Problem to work on:
From the records below, set down exactly the lines starting with the line that contains "I13T near target Leu62, Ala66 and Ile72." and going on through the line that contains "## Mutant 5: R20Y, L56I, V61M". Nothing else is wanted.

Records to process Start Marker

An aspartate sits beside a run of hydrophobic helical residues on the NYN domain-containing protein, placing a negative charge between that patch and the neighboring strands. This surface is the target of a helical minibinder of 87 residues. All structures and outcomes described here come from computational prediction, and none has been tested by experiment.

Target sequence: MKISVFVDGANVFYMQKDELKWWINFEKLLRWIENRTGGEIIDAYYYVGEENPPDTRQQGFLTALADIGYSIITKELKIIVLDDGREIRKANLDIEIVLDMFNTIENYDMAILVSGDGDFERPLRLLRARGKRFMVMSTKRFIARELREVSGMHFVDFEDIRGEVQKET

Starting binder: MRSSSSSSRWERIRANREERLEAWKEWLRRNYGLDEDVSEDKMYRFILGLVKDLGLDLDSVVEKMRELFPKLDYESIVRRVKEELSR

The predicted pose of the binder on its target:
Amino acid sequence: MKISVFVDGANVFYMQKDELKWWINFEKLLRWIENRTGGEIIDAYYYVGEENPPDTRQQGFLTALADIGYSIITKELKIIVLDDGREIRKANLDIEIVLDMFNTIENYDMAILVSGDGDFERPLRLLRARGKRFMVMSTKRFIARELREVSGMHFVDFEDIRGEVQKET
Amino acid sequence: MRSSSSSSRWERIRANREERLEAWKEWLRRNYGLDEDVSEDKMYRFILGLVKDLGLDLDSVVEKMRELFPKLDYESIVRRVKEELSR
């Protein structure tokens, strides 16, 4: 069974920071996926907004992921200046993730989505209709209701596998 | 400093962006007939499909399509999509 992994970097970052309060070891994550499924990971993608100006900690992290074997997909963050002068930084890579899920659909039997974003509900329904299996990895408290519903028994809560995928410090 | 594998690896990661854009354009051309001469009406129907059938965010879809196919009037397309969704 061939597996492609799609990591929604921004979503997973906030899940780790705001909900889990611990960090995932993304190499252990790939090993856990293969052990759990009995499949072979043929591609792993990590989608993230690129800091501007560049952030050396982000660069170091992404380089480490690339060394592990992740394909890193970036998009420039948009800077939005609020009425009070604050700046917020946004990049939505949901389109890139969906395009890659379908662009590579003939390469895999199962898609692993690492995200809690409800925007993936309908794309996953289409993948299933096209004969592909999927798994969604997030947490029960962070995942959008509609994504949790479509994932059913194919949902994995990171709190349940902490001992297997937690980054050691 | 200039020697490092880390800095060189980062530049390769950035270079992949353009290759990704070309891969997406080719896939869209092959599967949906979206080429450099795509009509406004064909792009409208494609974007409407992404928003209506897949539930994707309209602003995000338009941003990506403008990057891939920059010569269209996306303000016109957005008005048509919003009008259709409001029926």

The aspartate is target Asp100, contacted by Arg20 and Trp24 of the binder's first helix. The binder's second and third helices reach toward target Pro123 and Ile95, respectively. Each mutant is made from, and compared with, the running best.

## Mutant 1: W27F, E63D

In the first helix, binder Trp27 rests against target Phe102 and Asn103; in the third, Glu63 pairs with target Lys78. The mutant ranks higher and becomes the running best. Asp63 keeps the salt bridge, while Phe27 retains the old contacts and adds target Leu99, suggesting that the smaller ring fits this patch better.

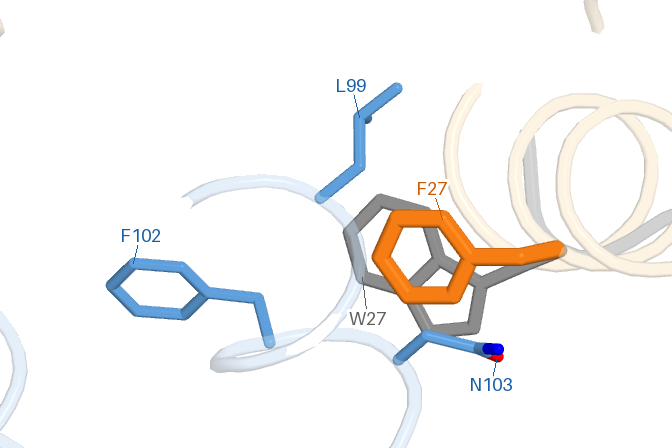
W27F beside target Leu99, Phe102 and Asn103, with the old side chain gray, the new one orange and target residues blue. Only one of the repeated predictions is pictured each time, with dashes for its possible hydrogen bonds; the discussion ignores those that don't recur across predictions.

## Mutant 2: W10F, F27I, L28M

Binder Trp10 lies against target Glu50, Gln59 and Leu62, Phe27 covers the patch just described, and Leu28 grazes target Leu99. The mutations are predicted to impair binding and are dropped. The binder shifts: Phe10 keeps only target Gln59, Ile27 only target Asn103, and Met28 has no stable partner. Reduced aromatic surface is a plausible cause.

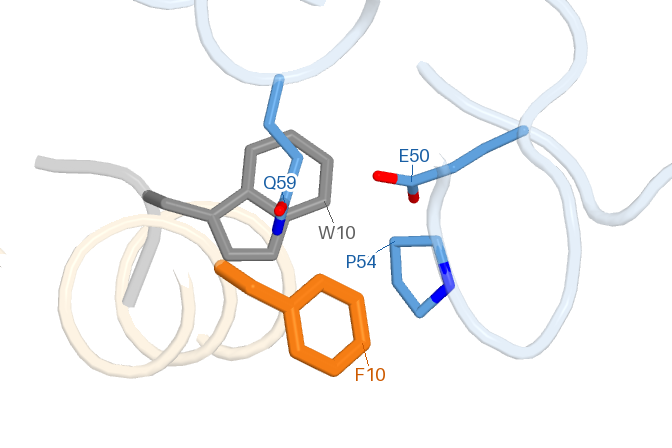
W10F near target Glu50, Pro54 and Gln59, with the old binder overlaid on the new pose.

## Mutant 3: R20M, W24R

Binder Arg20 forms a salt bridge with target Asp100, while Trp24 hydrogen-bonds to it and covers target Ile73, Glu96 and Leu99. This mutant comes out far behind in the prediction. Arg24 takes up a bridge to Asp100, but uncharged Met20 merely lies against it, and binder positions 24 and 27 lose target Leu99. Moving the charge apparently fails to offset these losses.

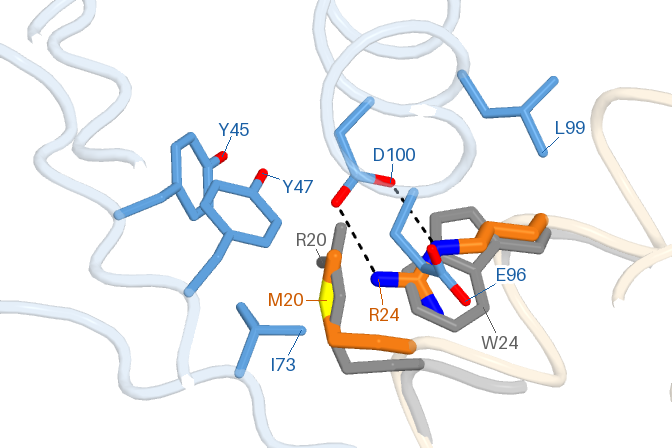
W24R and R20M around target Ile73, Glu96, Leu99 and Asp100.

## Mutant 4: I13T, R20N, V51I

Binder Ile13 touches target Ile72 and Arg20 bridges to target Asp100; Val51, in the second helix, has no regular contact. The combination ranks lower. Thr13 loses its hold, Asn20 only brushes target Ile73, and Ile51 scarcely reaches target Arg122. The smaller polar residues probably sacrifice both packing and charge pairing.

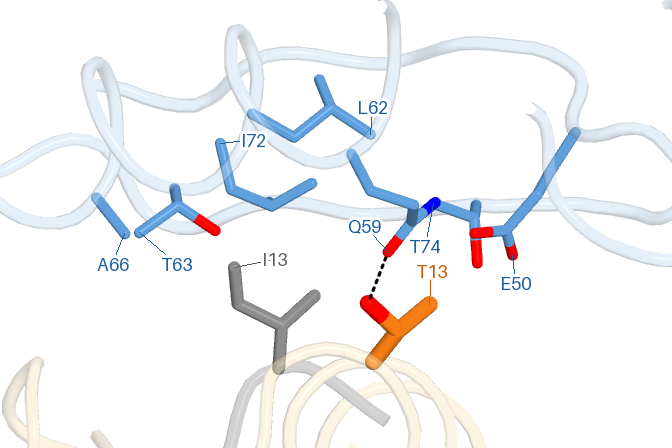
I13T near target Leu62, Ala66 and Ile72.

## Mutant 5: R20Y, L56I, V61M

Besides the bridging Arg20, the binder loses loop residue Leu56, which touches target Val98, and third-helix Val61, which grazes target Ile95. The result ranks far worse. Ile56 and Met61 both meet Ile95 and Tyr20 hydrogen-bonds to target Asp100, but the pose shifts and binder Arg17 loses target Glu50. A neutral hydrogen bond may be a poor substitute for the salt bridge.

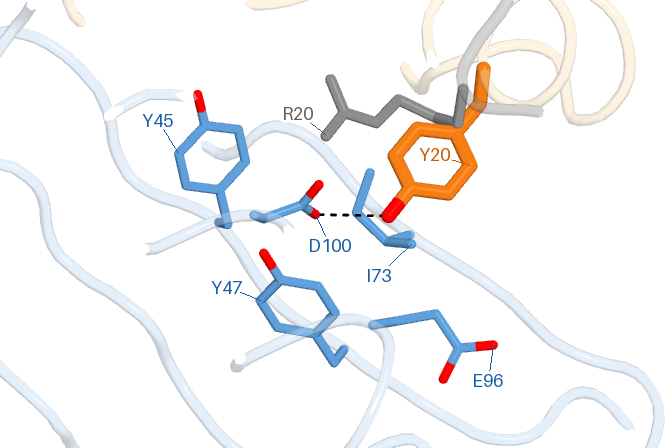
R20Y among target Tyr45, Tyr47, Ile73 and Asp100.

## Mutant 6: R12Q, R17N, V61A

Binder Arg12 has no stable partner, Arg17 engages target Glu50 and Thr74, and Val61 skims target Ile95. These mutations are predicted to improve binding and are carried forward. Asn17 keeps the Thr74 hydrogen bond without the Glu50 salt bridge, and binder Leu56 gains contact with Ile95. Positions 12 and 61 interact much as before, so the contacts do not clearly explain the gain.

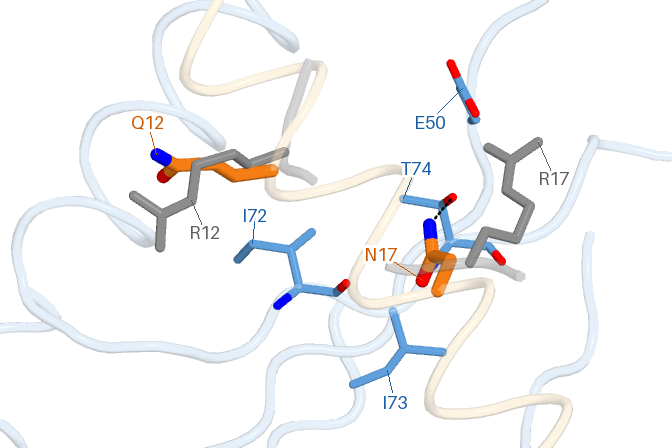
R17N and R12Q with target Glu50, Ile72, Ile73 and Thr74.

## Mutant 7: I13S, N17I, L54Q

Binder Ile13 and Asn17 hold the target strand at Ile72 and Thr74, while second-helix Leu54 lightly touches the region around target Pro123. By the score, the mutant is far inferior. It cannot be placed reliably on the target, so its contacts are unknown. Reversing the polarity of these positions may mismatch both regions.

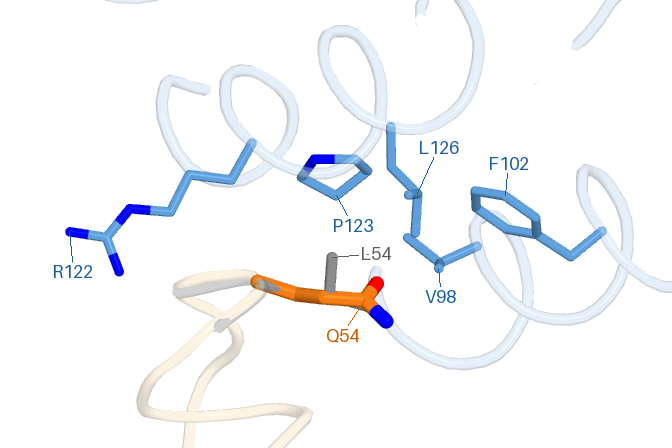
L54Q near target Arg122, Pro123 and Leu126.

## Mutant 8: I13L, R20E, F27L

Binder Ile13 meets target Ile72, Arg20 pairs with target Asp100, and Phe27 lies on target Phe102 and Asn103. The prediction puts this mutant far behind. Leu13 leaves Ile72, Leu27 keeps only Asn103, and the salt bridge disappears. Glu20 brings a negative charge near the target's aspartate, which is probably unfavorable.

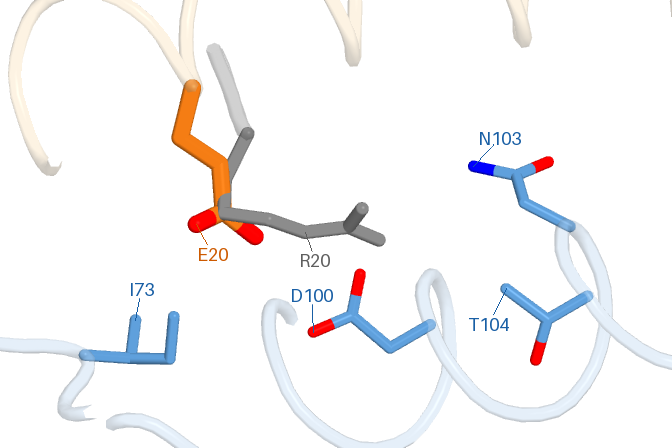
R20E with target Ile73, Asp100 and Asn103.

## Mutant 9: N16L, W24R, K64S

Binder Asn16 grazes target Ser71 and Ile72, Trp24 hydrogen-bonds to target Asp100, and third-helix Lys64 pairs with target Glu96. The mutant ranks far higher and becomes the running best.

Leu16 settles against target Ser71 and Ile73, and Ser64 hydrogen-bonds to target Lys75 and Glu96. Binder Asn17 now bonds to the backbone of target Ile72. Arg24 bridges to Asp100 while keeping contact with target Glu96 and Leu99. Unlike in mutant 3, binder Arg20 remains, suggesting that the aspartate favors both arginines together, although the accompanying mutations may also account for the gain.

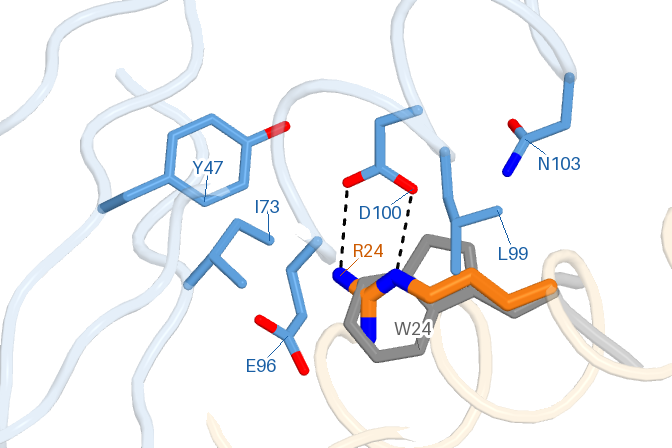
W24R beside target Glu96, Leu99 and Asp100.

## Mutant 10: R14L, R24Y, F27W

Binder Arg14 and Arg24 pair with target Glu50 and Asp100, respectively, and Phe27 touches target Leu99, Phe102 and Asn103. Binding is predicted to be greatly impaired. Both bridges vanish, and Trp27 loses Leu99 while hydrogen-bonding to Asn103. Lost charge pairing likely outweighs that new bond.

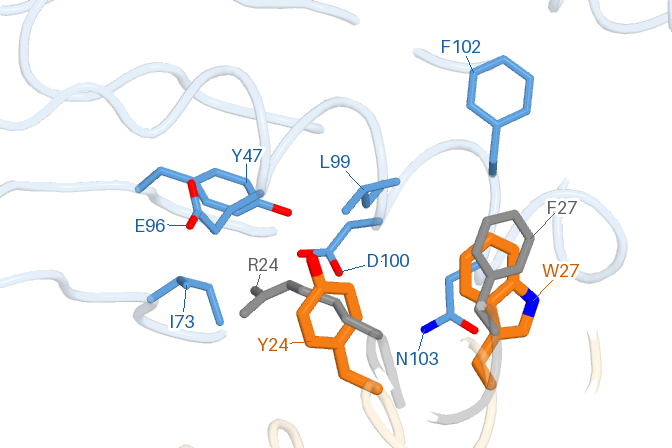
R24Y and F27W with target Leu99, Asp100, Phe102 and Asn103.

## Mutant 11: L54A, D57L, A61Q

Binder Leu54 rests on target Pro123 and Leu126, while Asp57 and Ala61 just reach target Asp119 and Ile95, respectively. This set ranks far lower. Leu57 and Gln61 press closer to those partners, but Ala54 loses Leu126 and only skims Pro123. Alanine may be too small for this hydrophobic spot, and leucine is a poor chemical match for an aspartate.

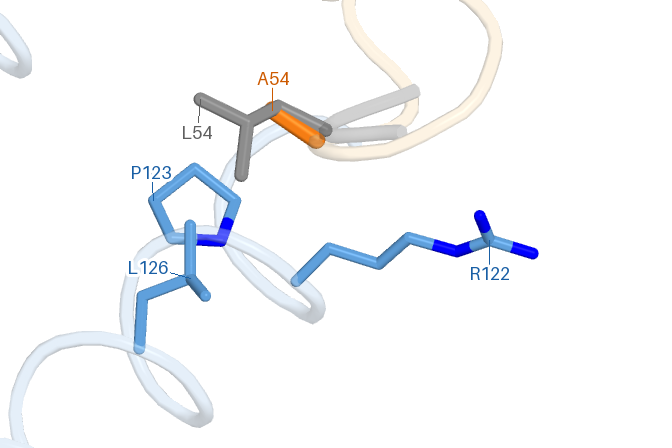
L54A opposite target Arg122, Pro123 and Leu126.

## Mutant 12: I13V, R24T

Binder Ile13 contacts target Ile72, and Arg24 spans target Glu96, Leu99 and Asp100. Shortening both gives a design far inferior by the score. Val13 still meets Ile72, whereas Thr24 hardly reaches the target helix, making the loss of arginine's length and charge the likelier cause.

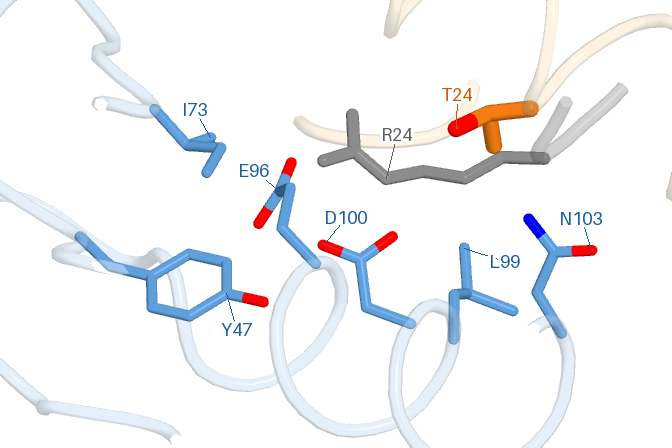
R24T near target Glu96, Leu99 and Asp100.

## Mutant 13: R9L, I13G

Records to process End Marker

Reply to the task:
I13T near target Leu62, Ala66 and Ile72.

## Mutant 5: R20Y, L56I, V61M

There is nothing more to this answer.